Et c'est sans compter l'exigence de rendement minimal sur la fortune nette de 1% qui, si elle n'est pas réalisée, propulse, par la prise en compte d'un revenu additionnel fictif, le bordereau à des niveaux pouvant aller bien au delà du 100% d'imposition sur le revenu net imposable.

Et cela est avec le bouclier fiscal !

S'il devait être suspendu ou supprimé, les taux d'imposition s'envoleraient à des niveaux stratosphériques, inconnus dans le reste du monde poli.

Mais la gauche n'a aucun problème avec cela et nous assure de manière totalement irresponsable qu'aucun des contribuables ainsi malmenés ne quittera le canton et cela même si le bouclier devait être supprimé.

Or, nous affirmons bien évidemment le contraire et sommes convaincus que la suppression, même provisoire, du bouclier fiscal aurait des effets dévastateurs sur les recettes fiscales du canton et, par conséquent, sur les prestations publiques, l’aide sociale et toutes les prestations positives de l’État (de nombreux contribuables aisés ont d'ores et déjà quitté le canton, malgré le bouclier fiscal actuel, au vu des taux de prélèvement inacceptables (ils n'existent nulle part ailleurs) auxquels ils sont exposés).

Par ailleurs, les premières victimes auprès desquelles on chercherait compensation, en cas de départ des 'riches', seraient bien évidemment les classes dites moyennes et moyennes supérieures, déjà lourdement sollicitées sur le plan fiscal.

Un avant goût? L'augmentation de 7,9% de la valeur locative cantonale et la réévaluation de la valeur des immeubles non-loués frappent quelle catégorie de contribuables de plein fouet?

(L'exode fiscal ne se limite d'ailleurs pas aux personnes physiques, les entreprises fuient également en masse l'imposition genevoise et son manque total de visibilité. Il n'y a pas meilleur indicateur de ce phénomène que les plus de 450'000 m2 de locaux à louer à Genève, qui ne trouvent preneur, alors qu'à Tannay (VD) on ne trouve plus un m2 de disponible!)

L'argument de la gauche qui consiste à dire, par ailleurs, que le nombre de millionnaires a augmenté à Genève est fallacieux.

En effet, s'il est vrai que les 'petits' millionnaires (peu contributeurs au titre de l'impôt sur la fortune) sont en augmentation (bien souvent, dû au fait de l'augmentation des prix de l'immobilier), et il faut s'en réjouir, en revanche les 'gros' millionnaires sont en nette diminution.

Or, ce sont les gros contribuables dont le canton dépend de manière aussi essentielle et ce sont les plus mobiles.

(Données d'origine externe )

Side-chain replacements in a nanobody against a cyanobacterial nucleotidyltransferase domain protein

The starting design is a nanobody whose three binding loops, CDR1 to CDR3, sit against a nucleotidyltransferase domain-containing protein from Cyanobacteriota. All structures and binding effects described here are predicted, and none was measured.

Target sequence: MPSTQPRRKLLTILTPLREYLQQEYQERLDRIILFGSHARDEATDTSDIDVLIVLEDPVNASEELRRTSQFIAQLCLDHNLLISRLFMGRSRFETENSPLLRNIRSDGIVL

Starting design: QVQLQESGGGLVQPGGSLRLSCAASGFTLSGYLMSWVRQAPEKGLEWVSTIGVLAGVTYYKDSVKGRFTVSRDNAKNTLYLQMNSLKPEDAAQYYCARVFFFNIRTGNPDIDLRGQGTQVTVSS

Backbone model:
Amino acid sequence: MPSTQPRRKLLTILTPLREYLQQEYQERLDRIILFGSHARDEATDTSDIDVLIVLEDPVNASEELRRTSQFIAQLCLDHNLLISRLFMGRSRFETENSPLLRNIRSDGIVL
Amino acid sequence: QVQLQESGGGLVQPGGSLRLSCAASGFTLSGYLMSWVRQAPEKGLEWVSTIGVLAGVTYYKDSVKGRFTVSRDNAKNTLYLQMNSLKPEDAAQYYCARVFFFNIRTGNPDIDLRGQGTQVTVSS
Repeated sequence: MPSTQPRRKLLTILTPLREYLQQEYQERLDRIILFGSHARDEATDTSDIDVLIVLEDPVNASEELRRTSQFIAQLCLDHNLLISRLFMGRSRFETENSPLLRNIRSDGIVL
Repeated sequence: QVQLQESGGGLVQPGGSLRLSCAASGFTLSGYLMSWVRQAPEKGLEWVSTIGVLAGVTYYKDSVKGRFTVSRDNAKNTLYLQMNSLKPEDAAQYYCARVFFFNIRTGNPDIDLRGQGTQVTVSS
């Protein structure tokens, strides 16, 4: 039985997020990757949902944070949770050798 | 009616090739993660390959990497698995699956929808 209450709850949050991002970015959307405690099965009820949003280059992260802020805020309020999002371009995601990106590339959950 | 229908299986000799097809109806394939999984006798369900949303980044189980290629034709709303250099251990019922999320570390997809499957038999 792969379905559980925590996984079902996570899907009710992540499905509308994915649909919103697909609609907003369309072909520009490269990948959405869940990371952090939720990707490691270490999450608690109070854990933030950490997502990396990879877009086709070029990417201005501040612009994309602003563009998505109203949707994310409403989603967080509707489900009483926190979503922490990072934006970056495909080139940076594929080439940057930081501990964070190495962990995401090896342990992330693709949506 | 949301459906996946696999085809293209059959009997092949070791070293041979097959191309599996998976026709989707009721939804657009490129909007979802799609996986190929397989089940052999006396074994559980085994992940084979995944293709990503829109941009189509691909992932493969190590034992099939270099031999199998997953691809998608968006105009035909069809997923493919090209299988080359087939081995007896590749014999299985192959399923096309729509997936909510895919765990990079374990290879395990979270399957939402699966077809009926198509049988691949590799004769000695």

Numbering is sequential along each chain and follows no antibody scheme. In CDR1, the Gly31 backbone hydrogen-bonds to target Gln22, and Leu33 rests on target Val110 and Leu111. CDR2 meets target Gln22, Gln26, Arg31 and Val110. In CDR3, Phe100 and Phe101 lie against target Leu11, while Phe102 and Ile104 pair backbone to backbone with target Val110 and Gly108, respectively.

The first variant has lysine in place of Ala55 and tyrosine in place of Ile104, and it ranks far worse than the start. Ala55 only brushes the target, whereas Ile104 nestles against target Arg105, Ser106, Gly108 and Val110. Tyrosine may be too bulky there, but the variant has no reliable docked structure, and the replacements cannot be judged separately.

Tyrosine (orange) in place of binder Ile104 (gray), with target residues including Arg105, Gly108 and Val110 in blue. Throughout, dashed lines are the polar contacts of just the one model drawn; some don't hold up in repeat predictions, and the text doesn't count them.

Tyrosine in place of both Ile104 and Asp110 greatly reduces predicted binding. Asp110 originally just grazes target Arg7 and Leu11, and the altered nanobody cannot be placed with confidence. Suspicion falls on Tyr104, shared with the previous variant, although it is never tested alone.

Pour corroborer ce qui précède, je suggère à tous les contribuables bénéficiant du bouclier fiscal d’adhérer à notre association 'Halte à l'enfer fiscal genevois!' afin de faire connaître, par le truchement de ses organes, leur détermination quant au maintien de leur domicile à Genève, si d’aventure le bouclier devait être suspendu ou abrogé, ainsi que de la perte fiscale induite par leur départ.

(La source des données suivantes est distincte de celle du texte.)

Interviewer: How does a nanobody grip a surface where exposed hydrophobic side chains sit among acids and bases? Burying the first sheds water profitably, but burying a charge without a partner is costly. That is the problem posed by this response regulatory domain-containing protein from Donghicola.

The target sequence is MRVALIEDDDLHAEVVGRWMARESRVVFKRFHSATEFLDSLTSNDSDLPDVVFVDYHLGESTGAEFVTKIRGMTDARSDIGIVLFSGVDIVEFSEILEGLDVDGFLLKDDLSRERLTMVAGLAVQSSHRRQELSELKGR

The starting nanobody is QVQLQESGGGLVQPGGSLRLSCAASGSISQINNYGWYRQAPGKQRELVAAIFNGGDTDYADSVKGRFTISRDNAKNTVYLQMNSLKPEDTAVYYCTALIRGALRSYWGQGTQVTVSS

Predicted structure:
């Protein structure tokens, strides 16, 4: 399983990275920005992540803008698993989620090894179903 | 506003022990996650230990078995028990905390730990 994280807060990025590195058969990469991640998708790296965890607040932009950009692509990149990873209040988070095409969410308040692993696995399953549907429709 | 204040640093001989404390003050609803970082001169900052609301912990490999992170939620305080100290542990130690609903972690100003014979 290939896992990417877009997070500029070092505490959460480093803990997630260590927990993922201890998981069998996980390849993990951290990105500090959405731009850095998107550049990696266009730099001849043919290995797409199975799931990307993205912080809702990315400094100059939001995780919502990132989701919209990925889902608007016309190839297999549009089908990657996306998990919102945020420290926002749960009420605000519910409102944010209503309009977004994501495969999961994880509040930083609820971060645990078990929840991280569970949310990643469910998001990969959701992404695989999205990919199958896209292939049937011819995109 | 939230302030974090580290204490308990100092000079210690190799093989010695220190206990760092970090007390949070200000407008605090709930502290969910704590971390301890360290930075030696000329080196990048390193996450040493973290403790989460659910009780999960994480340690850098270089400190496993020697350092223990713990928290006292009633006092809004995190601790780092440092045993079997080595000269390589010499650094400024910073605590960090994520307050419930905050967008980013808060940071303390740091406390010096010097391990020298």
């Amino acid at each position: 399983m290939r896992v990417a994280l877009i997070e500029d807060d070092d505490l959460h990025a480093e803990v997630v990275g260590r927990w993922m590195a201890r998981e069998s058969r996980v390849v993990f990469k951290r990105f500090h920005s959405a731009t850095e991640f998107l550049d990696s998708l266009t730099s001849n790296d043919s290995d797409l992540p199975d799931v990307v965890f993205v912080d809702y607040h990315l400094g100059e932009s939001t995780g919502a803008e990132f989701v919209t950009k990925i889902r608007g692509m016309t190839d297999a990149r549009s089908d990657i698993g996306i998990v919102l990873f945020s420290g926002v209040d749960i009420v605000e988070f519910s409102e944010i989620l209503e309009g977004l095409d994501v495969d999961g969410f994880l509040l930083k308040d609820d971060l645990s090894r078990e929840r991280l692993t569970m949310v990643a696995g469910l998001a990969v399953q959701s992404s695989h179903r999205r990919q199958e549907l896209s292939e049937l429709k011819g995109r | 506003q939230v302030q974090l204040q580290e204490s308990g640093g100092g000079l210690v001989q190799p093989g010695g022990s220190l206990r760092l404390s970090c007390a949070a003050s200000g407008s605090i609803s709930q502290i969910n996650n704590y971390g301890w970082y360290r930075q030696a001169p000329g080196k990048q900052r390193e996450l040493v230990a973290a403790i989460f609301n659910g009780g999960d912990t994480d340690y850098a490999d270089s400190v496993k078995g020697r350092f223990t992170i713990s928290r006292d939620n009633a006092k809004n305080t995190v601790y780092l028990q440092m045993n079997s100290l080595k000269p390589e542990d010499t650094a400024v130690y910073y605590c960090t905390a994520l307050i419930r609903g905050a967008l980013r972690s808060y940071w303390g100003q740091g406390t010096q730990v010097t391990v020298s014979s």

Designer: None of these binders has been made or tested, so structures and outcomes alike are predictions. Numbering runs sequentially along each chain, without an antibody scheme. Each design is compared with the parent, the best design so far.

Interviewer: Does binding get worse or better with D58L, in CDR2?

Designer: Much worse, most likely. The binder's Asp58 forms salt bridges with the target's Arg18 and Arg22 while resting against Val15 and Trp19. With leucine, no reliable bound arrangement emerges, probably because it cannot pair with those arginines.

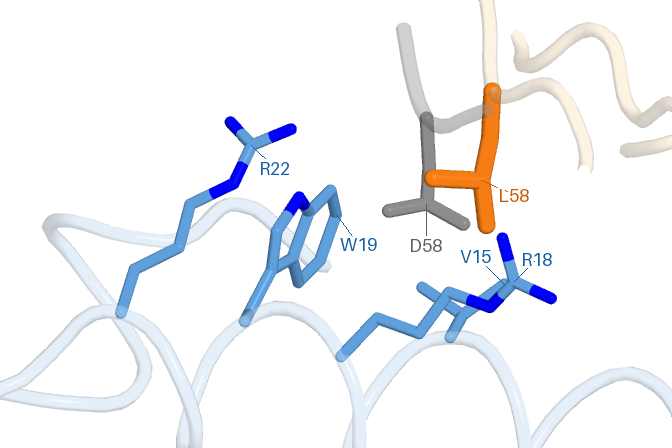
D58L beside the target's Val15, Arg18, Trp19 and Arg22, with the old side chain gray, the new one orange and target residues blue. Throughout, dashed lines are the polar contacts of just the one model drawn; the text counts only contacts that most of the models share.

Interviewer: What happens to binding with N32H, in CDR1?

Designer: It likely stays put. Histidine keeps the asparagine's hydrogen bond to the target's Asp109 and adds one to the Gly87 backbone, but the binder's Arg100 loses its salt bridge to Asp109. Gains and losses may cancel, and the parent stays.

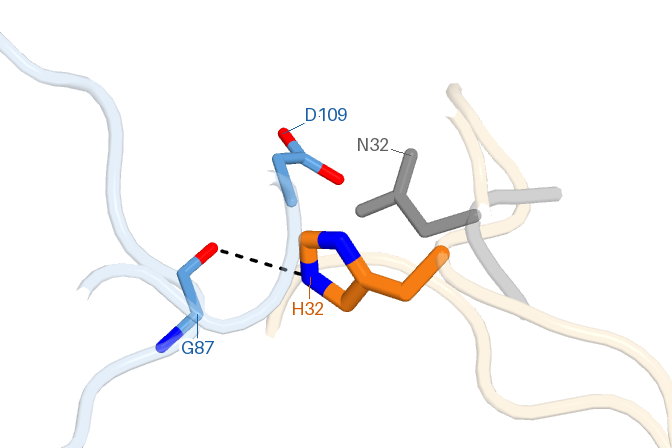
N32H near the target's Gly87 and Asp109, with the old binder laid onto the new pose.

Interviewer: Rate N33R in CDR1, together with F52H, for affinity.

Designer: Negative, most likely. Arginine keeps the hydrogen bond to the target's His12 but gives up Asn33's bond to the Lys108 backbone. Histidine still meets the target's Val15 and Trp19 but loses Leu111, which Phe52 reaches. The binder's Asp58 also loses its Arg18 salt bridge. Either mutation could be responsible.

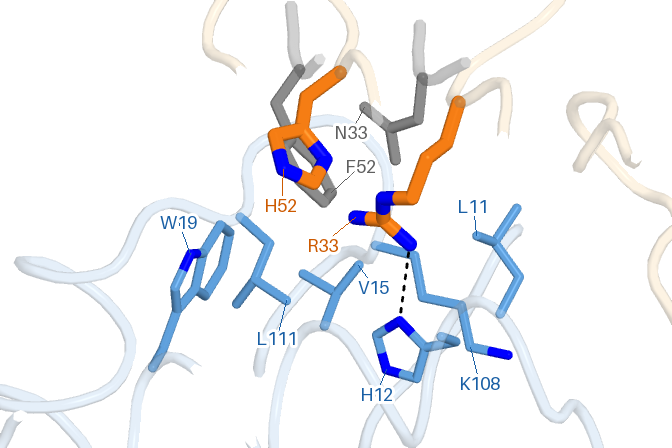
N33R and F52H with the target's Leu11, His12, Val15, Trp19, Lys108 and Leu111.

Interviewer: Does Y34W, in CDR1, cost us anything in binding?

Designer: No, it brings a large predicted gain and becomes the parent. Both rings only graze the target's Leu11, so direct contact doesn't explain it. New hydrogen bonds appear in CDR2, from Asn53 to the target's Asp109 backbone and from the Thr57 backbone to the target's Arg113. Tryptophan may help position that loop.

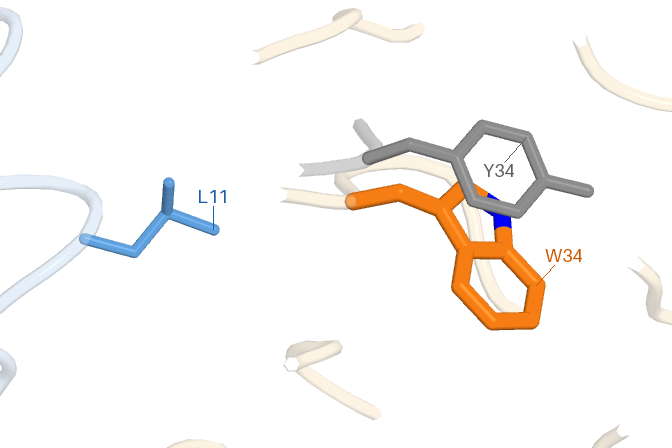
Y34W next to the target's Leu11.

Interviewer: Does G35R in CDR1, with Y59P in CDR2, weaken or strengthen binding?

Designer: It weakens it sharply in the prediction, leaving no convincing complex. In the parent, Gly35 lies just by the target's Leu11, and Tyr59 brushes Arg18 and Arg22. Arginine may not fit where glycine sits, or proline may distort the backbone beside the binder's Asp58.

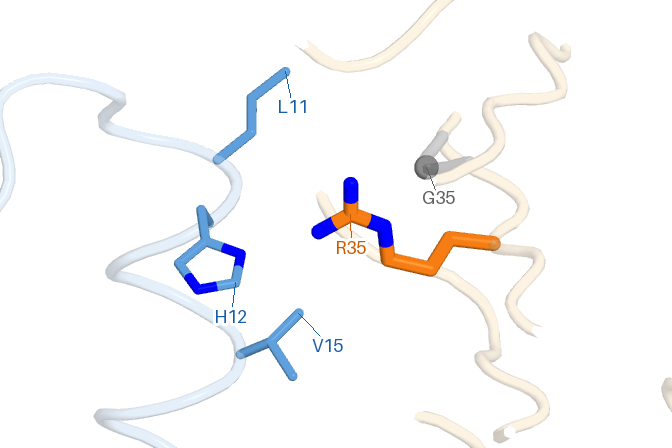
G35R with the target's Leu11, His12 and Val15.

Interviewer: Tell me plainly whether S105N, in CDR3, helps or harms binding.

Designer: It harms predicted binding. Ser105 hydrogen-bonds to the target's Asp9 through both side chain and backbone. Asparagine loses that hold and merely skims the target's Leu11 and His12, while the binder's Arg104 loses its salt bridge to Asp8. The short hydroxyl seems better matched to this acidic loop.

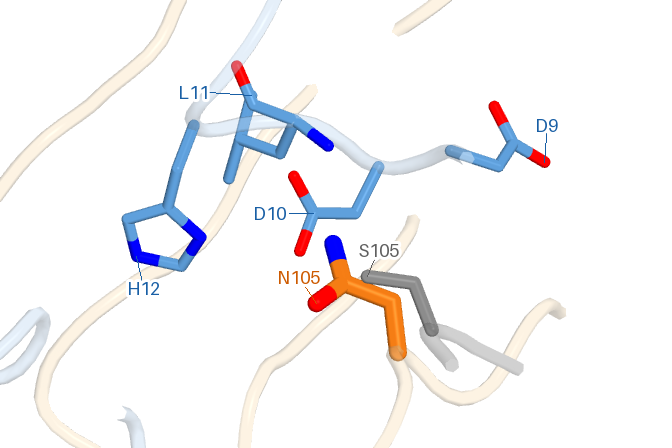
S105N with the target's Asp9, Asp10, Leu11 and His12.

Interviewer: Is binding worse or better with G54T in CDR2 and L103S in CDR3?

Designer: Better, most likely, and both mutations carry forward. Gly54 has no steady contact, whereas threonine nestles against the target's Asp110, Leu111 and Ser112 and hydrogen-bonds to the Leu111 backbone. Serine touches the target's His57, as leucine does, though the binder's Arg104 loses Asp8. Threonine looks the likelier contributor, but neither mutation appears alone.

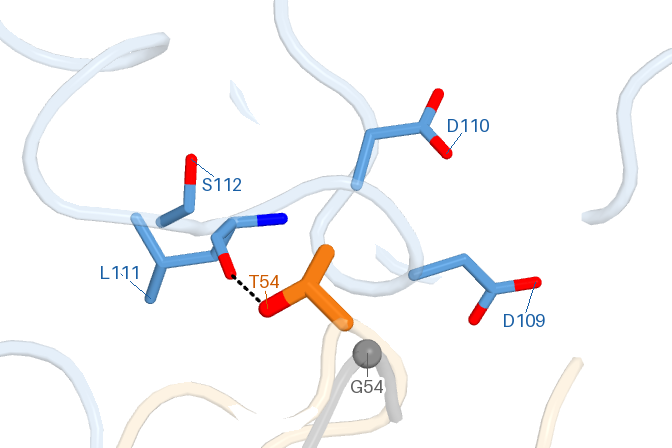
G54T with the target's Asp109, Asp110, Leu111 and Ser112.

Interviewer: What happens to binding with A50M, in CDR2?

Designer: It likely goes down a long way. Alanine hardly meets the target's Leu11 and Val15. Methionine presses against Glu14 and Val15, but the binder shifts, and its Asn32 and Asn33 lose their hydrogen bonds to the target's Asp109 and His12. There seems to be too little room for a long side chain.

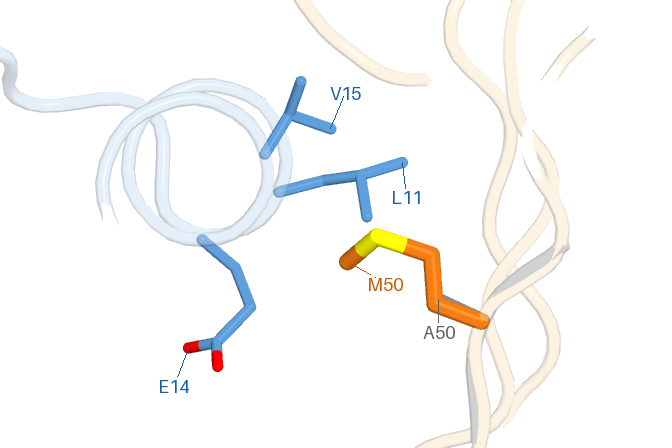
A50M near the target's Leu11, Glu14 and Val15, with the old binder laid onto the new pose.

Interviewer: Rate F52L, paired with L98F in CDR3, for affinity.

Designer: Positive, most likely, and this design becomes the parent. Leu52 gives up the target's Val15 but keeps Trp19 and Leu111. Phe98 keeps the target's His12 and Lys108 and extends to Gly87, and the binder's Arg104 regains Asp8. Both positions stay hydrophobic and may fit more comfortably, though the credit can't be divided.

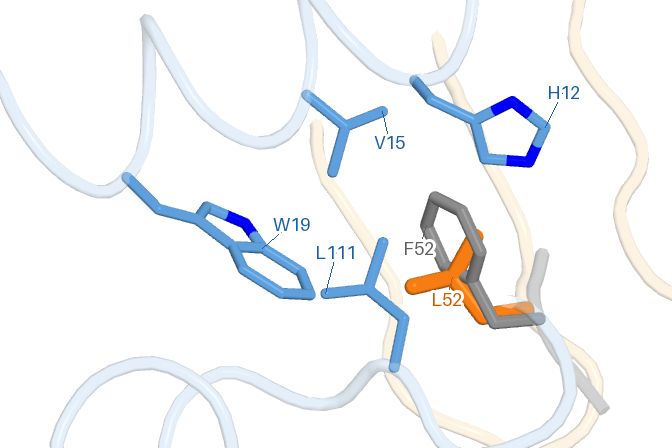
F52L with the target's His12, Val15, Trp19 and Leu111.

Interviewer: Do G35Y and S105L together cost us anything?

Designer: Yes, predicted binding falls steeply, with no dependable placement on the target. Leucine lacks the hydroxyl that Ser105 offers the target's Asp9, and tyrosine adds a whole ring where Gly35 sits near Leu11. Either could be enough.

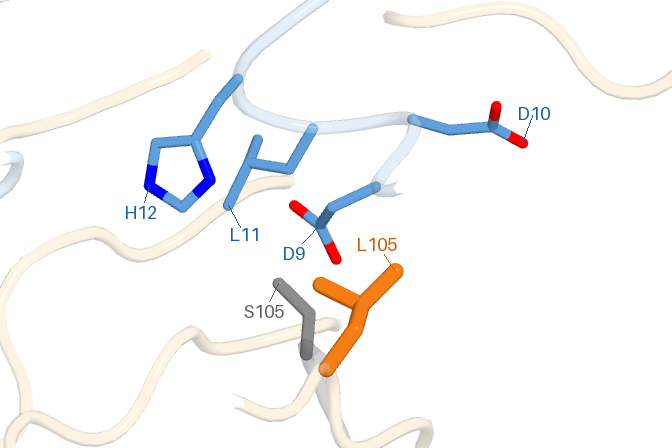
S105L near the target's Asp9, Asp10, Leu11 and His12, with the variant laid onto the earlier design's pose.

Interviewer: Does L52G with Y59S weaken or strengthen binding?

Il est grand temps que les genevois, notamment de gauche, reprennent contact avec la réalité.

C'est donc bien volontiers que je reste à la disposition de ces contribuables, ou de leurs Conseils, pour de plus amples informations sur cette association qui servira de canal de communication et de collectif de défense de leurs intérêts.

Ma qualité d'avocat garantit la stricte confidentialité des informations et des données transmises, de quelque nature qu'elles soient.

Nous devons nous déterminer face à ces assauts continuels d'une gauche clientéliste, opportuniste et irresponsable, n'hésitant pas de mener le canton à la paupérisation ou la ruine si cela devait lui permettre de renforcer son pouvoir politique.

Osons réagir sur ce sujet capital dont le traitement décidera du devenir du canton et osons donner le micro aux 'happy few' qui ont le privilège de payer le 70% de l'addition.

C'est la moindre..

Le maintien à Genève de nos meilleurs contribuables doit être le combat de tous afin de préserver la substance fiscale et de contribuer à la création de conditions-cadre d’une économie forte permettant la mise en œuvre d’une politique sociale efficace.